10 Jul 2023 13:49

Single Tax in Ukraine has turned into a tool for tax reduction rather than reducing compliance burden for small businesses - IMF

MOSCOW. July 10 (Interfax) - The International Monetary Fund has criticized separate aspects of Ukraine's Single Tax System, pointing to opportunities for arbitrage between tax groups and for reducing taxes instead of its stated aim of easing the compliance burden for small businesses.

"Diagnostics of the ST framework have identified several shortcomings of the system: multiple rates and variations in tax base enable arbitrage between the ST tax groups, Ukrainian media quoted a policy discussion posted on the IMF website on Friday following the first review under the under the Extended Fund Facility.

"The ST became a tool for tax reduction rather than reducing the compliance burden for small businesses. Attractive concessions in the form of low effective rates are granted to legal entities and professionals, who would not be eligible for an ST regime in the rest of the world," IMF experts said.

They said ST taxpayers can strategically minimize their tax burden by repeatedly switching between the general income tax system and the ST system. This allows them to take advantage of the general system's loss carry-forward rule during periods of investment by opting-in to that regime at the start of the year but transiting back to the low-rate ST when the business, after the initial investment period, turns profitable.

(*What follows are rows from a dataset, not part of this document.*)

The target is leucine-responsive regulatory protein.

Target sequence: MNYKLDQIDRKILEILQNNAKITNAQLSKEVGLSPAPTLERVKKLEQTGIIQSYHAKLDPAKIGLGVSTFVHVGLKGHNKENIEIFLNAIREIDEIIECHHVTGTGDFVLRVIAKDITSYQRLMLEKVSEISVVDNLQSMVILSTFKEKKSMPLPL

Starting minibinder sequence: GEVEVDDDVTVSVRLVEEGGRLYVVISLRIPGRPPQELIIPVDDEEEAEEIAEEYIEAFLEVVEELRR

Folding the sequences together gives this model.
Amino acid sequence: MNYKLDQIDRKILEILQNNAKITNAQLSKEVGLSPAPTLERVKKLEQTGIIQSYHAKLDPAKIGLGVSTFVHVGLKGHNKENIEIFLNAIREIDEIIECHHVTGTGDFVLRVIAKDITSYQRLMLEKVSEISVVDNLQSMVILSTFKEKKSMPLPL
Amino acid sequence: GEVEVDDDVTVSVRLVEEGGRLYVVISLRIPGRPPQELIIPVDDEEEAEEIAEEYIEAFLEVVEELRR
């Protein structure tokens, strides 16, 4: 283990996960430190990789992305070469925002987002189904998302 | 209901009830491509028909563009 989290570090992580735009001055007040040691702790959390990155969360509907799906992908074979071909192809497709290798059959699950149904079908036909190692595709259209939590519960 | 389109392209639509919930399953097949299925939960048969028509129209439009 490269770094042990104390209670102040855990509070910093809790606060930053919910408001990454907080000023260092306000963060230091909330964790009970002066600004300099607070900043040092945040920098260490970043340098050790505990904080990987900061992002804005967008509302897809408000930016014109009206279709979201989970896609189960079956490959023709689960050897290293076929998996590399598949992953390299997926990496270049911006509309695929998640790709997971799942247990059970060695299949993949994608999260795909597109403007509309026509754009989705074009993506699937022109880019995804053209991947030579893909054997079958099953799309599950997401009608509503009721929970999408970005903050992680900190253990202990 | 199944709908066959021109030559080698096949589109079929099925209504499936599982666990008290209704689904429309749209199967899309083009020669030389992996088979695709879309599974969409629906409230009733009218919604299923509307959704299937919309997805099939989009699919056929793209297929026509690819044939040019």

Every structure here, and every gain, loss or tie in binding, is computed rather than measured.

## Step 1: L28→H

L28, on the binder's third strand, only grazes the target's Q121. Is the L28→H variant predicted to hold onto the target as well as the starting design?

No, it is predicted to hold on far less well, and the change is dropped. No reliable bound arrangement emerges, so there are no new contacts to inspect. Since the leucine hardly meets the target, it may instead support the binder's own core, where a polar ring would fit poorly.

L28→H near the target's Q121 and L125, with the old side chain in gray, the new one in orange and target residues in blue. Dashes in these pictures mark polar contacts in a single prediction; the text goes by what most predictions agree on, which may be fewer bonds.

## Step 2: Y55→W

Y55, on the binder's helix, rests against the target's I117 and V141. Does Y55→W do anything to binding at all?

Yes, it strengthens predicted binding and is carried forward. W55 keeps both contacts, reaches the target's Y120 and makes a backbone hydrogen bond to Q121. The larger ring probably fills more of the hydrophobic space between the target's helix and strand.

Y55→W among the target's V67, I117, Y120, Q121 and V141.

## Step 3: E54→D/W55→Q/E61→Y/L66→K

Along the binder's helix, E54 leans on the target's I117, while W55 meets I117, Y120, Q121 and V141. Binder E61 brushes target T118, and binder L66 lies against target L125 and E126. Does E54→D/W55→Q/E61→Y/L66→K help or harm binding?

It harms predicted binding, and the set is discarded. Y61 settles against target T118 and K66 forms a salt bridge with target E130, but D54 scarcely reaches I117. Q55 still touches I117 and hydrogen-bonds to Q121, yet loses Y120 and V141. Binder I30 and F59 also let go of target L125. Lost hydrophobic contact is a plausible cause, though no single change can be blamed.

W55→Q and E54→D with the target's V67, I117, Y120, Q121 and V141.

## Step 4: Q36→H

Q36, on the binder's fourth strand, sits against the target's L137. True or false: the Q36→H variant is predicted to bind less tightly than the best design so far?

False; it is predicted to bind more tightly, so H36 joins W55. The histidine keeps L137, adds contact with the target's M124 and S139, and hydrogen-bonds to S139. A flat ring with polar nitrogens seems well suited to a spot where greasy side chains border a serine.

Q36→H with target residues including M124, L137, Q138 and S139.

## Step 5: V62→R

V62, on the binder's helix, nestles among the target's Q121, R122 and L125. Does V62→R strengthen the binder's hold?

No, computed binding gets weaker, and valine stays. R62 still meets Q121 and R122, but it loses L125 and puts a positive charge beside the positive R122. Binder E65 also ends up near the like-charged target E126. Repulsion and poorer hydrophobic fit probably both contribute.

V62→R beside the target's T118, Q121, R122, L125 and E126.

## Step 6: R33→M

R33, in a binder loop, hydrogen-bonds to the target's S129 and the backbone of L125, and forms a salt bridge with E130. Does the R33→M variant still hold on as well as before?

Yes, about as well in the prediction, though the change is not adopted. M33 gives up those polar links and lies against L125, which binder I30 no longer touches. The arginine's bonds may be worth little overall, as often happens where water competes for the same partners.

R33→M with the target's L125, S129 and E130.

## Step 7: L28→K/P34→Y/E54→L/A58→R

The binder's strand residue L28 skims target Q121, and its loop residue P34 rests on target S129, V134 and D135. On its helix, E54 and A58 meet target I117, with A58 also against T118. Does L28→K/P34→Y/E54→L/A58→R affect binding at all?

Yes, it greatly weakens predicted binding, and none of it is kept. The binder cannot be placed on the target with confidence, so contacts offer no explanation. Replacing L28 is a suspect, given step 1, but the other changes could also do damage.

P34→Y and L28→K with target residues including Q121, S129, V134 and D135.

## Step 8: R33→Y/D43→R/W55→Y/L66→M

IMF experts said complex criteria for group membership leaves room for discretion and complicates enforcement.

Separately, the IMF criticizes the 2% ST rate introduced after the crisis began, however the Rada has already passed a law on its abolition from August 1 this year.

The ST regime also creates a double challenge for the overall consistency and functioning of the income tax system, the IMF said. Its experts said the ST system in its present form in Ukraine particularly incentivizes the most profitable taxpayers to opt into the system, capping tax liabilities, underreporting and hiding turnover.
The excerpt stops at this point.